• Task to complete: For this exercise, reproduce the entries below exactly, but only from the line containing "The target is" through the line containing "In silico complex, binder", both included.

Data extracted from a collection

============================================================

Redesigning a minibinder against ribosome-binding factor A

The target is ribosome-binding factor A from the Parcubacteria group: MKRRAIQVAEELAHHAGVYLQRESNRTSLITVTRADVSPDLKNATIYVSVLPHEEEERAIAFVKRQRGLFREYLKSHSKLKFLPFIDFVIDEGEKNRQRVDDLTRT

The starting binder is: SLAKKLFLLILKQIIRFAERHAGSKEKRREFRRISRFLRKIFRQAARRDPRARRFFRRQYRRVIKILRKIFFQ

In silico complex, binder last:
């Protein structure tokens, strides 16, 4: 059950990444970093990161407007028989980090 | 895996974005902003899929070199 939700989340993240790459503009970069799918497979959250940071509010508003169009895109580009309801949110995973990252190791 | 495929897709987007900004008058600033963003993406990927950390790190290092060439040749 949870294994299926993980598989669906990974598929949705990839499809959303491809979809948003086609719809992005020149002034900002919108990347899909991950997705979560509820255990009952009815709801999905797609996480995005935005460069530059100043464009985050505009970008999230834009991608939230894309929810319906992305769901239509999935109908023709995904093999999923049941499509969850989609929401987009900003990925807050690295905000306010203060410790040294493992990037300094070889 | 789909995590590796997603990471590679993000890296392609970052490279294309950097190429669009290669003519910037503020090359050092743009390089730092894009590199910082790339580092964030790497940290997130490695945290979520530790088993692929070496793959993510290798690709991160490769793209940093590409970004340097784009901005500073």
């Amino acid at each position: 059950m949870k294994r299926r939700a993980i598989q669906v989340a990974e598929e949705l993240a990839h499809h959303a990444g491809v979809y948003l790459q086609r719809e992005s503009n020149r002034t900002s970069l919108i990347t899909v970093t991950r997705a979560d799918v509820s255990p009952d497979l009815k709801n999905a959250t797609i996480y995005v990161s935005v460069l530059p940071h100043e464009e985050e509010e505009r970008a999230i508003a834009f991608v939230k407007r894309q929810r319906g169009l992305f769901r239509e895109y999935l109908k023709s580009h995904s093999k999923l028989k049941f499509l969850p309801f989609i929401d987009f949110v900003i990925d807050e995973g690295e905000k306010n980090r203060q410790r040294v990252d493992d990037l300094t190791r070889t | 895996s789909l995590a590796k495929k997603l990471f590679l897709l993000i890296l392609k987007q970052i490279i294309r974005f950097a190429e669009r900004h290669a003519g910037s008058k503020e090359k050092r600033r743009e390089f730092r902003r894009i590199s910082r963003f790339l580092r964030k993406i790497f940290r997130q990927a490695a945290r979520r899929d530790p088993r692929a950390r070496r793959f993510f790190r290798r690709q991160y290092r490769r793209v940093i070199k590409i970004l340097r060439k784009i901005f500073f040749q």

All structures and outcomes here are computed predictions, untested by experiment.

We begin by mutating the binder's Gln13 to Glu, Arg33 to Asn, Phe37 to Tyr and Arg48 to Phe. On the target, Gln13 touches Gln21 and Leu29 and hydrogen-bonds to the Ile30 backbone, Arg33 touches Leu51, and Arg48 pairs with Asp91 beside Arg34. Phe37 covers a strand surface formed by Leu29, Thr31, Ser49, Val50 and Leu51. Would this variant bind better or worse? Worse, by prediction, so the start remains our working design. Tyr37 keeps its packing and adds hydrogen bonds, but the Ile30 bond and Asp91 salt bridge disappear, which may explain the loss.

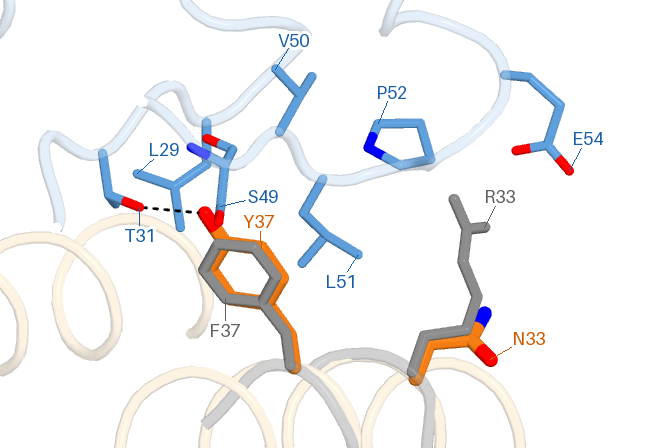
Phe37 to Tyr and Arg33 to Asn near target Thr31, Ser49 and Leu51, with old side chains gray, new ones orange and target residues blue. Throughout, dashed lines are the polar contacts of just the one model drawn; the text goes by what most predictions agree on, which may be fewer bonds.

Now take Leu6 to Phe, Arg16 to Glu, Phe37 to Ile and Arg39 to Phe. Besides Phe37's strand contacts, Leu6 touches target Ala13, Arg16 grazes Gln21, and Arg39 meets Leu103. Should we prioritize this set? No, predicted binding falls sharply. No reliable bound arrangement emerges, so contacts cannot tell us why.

============================================================

• Result of this task:
The target is ribosome-binding factor A from the Parcubacteria group: MKRRAIQVAEELAHHAGVYLQRESNRTSLITVTRADVSPDLKNATIYVSVLPHEEEERAIAFVKRQRGLFREYLKSHSKLKFLPFIDFVIDEGEKNRQRVDDLTRT

The starting binder is: SLAKKLFLLILKQIIRFAERHAGSKEKRREFRRISRFLRKIFRQAARRDPRARRFFRRQYRRVIKILRKIFFQ

In silico complex, binder last:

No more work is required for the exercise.